Based on official data, up to 300 megawatts of electricity are leveraged by authorized digital currency miners in the Islamic Republic.
With the latest crypto-related regulation the government of Iran wants to impose, the amount of power can be saved in order to maintain balance and stability of the country’s electricity network, according to the Iranian Ministry of Energy.
Unlicensed crypto mining woes for the Islamic nation
On the other hand, unlicensed crypto mining centers operating on Iranian soil are believed to consume more than 2,000 megawatts of electricity. The government considers these illegal, pointing out such centers, most of the time, are not connected to the power grid properly, overloading transformers and causing other infrastructure damages.

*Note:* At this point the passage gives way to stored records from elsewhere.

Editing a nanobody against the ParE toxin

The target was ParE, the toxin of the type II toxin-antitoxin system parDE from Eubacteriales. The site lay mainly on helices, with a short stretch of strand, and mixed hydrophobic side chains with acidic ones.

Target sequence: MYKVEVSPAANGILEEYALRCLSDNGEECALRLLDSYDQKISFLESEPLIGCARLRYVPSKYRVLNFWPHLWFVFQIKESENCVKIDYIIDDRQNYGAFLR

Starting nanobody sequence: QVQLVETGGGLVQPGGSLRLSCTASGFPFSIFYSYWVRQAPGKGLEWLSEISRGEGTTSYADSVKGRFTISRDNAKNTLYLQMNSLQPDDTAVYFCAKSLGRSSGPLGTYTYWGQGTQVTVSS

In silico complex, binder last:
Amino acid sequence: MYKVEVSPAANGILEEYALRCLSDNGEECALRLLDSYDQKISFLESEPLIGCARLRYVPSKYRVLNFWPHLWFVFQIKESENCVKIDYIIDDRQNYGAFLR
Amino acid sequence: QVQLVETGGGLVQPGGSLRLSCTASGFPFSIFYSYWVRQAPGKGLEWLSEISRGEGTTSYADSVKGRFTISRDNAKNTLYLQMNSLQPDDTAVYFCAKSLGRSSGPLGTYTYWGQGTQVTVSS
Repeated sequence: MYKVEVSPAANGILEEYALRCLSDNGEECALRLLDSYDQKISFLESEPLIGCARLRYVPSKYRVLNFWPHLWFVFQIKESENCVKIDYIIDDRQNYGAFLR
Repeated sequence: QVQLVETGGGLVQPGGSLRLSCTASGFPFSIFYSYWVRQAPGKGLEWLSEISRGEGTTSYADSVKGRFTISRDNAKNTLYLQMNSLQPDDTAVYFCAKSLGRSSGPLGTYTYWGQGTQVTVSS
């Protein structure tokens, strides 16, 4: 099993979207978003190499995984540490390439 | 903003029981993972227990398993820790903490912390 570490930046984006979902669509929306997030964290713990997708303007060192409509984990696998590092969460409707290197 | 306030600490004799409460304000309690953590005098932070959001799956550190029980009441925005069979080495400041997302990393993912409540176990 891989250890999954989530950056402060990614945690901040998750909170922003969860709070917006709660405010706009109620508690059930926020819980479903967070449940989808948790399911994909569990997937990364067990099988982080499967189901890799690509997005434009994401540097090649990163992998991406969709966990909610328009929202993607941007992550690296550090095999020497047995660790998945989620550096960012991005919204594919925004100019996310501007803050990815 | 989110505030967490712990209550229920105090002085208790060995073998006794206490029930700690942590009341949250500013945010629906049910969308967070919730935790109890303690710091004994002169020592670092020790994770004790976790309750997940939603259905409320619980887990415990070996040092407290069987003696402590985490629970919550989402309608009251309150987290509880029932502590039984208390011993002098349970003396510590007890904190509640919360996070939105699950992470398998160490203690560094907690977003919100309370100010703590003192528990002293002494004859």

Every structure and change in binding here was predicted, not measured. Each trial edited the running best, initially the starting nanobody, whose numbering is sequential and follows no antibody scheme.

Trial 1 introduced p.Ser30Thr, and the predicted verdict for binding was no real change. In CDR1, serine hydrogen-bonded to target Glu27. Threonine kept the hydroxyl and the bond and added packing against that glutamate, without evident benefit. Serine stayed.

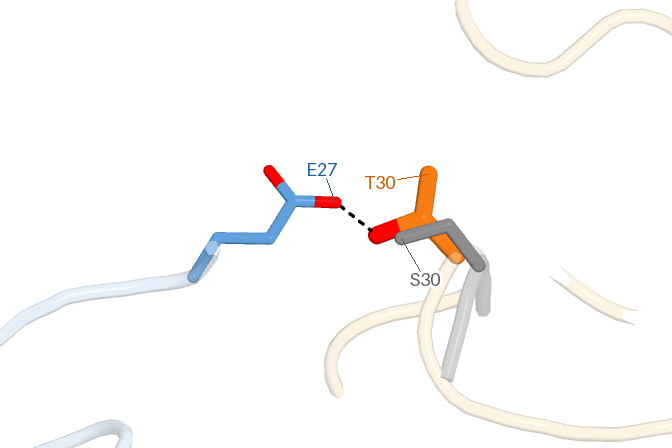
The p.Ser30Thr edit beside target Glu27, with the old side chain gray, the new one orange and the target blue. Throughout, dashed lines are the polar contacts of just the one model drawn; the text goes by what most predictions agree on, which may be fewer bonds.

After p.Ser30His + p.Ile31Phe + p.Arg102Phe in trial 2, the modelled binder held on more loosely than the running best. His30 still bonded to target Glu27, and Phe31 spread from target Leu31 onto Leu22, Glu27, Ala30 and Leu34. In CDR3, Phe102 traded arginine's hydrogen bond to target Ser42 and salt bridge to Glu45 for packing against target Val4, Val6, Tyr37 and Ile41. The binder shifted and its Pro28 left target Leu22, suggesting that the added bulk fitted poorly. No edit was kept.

The illegal crypto miners are to be blamed for the blackouts that have been happening in Iran as well as for the fluctuations in the supply of electricity. Officials from the Iranian Ministry of Energy have warned people who mine digital currencies using household electricity and called them to shut down their equipment immediately or otherwise suffer consequences such as hefty fines and confiscation of their property.
Crypto mining causing imbalance
State-owned power utility Tavanir recently revealed the country is staring at a 5,000-megawatt daily electricity shortage, with Chief Executive Officer Mohammad Hassan Motevalizadeh listing cryptocurrency mining among several factors causing the imbalance to the system.
Meanwhile, low rainfall recorded in the country this year resulted in the need for irrigation and suppressed hydropower generation. High temperatures have also pushed household electricity consumption up, adding more woes to Iran’s apparent energy crisis.